Task to complete:
Reproduce exactly the line with "I88T with the" and every line that follows it below, up to and including the last one. Do not include pictures or anything else.

Data:
# # # # # # #
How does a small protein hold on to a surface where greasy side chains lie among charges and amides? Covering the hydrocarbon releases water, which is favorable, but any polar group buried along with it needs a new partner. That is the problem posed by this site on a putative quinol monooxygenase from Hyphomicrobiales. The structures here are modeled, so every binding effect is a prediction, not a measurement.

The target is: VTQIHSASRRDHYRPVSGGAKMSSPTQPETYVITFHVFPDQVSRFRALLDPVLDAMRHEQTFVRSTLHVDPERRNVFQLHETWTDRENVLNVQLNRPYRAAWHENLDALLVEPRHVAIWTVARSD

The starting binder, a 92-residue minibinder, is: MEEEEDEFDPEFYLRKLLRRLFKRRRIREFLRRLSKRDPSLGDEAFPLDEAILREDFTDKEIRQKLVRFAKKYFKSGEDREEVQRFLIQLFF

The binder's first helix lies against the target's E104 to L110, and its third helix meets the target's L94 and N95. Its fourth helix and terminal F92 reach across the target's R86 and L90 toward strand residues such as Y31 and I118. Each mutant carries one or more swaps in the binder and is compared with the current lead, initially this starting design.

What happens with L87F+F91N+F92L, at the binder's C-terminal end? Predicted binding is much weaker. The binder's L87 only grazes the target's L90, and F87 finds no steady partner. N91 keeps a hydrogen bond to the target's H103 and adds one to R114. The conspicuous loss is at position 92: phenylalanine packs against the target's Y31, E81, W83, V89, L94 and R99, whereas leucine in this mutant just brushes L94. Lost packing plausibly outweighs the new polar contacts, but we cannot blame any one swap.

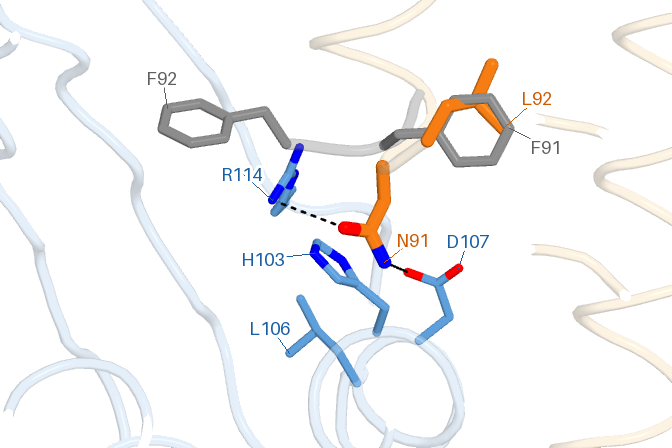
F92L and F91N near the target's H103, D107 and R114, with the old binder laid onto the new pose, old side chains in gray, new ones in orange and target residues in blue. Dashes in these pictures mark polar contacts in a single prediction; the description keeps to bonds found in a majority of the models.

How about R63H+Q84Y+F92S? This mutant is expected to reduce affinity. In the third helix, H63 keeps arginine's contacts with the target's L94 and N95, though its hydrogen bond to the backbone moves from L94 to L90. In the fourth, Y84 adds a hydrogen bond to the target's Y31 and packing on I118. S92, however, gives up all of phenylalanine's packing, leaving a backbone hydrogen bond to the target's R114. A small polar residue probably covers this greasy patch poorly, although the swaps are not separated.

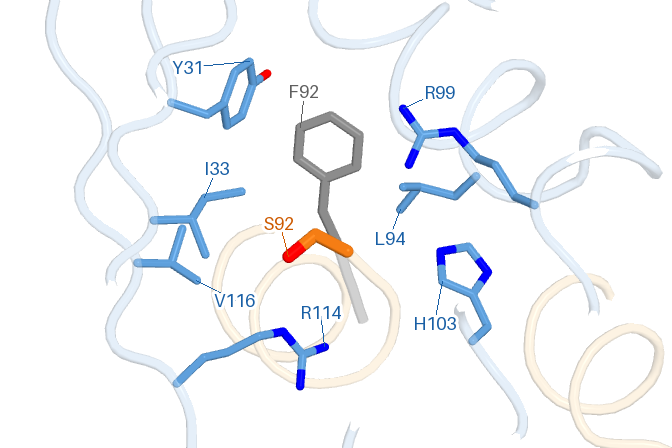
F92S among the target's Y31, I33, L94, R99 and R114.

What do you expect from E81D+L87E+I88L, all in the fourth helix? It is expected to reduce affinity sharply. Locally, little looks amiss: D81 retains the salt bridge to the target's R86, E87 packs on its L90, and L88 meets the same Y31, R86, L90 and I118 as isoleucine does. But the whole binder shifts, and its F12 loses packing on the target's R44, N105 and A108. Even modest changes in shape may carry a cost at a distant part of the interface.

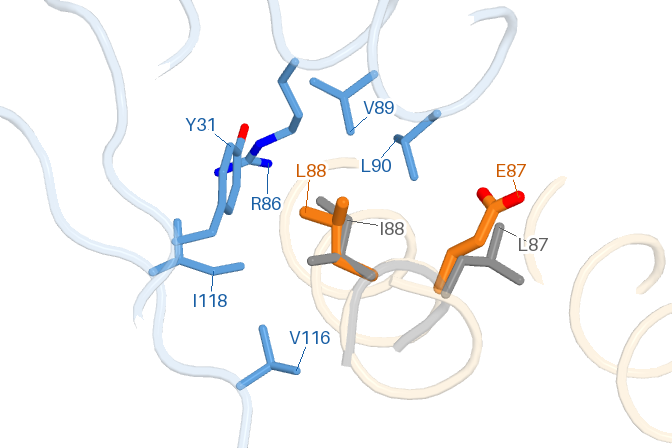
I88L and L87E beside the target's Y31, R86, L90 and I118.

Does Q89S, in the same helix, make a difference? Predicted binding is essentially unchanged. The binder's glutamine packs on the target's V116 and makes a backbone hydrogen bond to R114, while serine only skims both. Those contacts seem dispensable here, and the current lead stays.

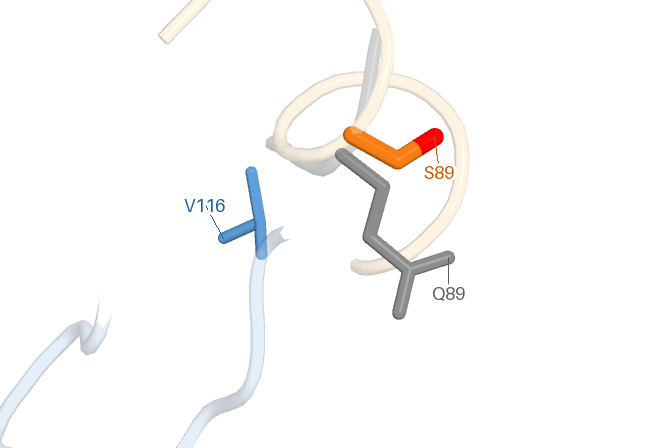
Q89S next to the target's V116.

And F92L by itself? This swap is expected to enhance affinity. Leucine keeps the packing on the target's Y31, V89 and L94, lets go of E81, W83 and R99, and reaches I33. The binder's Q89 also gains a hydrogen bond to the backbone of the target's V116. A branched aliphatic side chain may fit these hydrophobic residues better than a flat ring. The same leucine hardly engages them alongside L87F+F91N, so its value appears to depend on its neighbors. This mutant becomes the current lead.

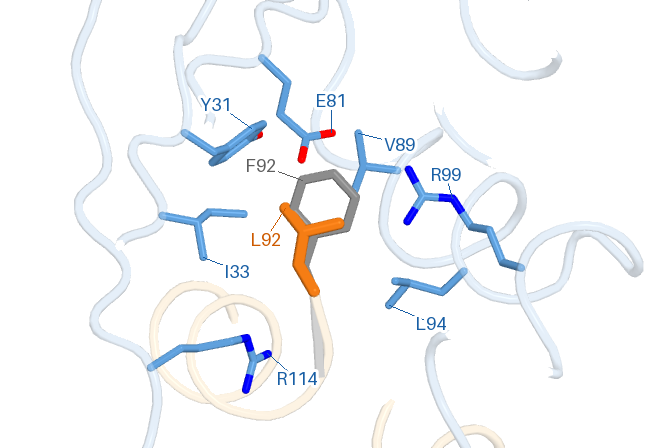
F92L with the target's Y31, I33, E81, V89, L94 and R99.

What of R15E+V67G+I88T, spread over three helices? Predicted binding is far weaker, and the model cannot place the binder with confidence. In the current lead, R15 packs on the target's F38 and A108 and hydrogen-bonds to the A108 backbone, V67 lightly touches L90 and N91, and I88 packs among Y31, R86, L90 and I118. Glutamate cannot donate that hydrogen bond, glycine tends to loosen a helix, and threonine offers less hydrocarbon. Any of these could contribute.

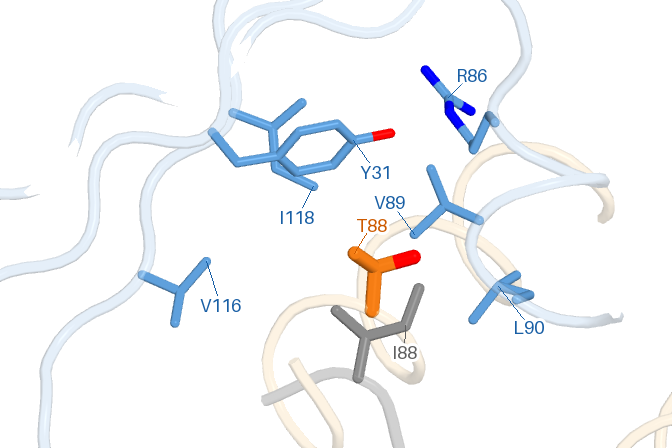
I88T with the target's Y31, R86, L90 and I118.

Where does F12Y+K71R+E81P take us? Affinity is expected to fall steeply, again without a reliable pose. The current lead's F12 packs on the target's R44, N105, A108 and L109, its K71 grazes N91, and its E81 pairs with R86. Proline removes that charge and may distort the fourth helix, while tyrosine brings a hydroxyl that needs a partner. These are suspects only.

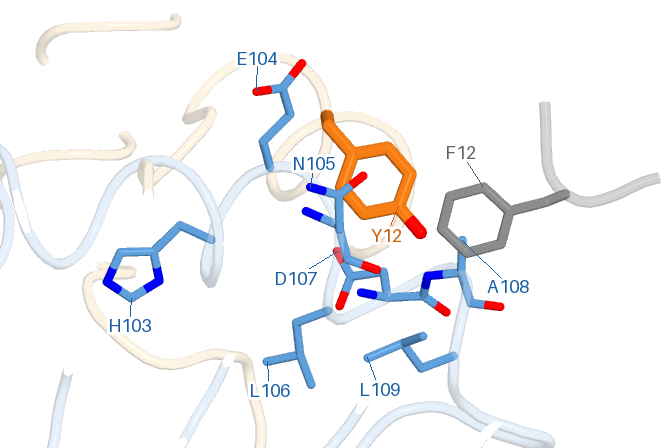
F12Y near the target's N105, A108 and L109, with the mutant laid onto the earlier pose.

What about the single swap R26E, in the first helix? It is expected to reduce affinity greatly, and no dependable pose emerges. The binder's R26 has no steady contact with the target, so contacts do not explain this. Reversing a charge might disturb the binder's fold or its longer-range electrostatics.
# # # # # # #
Response to this task:
I88T with the target's Y31, R86, L90 and I118.

Where does F12Y+K71R+E81P take us? Affinity is expected to fall steeply, again without a reliable pose. The current lead's F12 packs on the target's R44, N105, A108 and L109, its K71 grazes N91, and its E81 pairs with R86. Proline removes that charge and may distort the fourth helix, while tyrosine brings a hydroxyl that needs a partner. These are suspects only.

F12Y near the target's N105, A108 and L109, with the mutant laid onto the earlier pose.

What about the single swap R26E, in the first helix? It is expected to reduce affinity greatly, and no dependable pose emerges. The binder's R26 has no steady contact with the target, so contacts do not explain this. Reversing a charge might disturb the binder's fold or its longer-range electrostatics.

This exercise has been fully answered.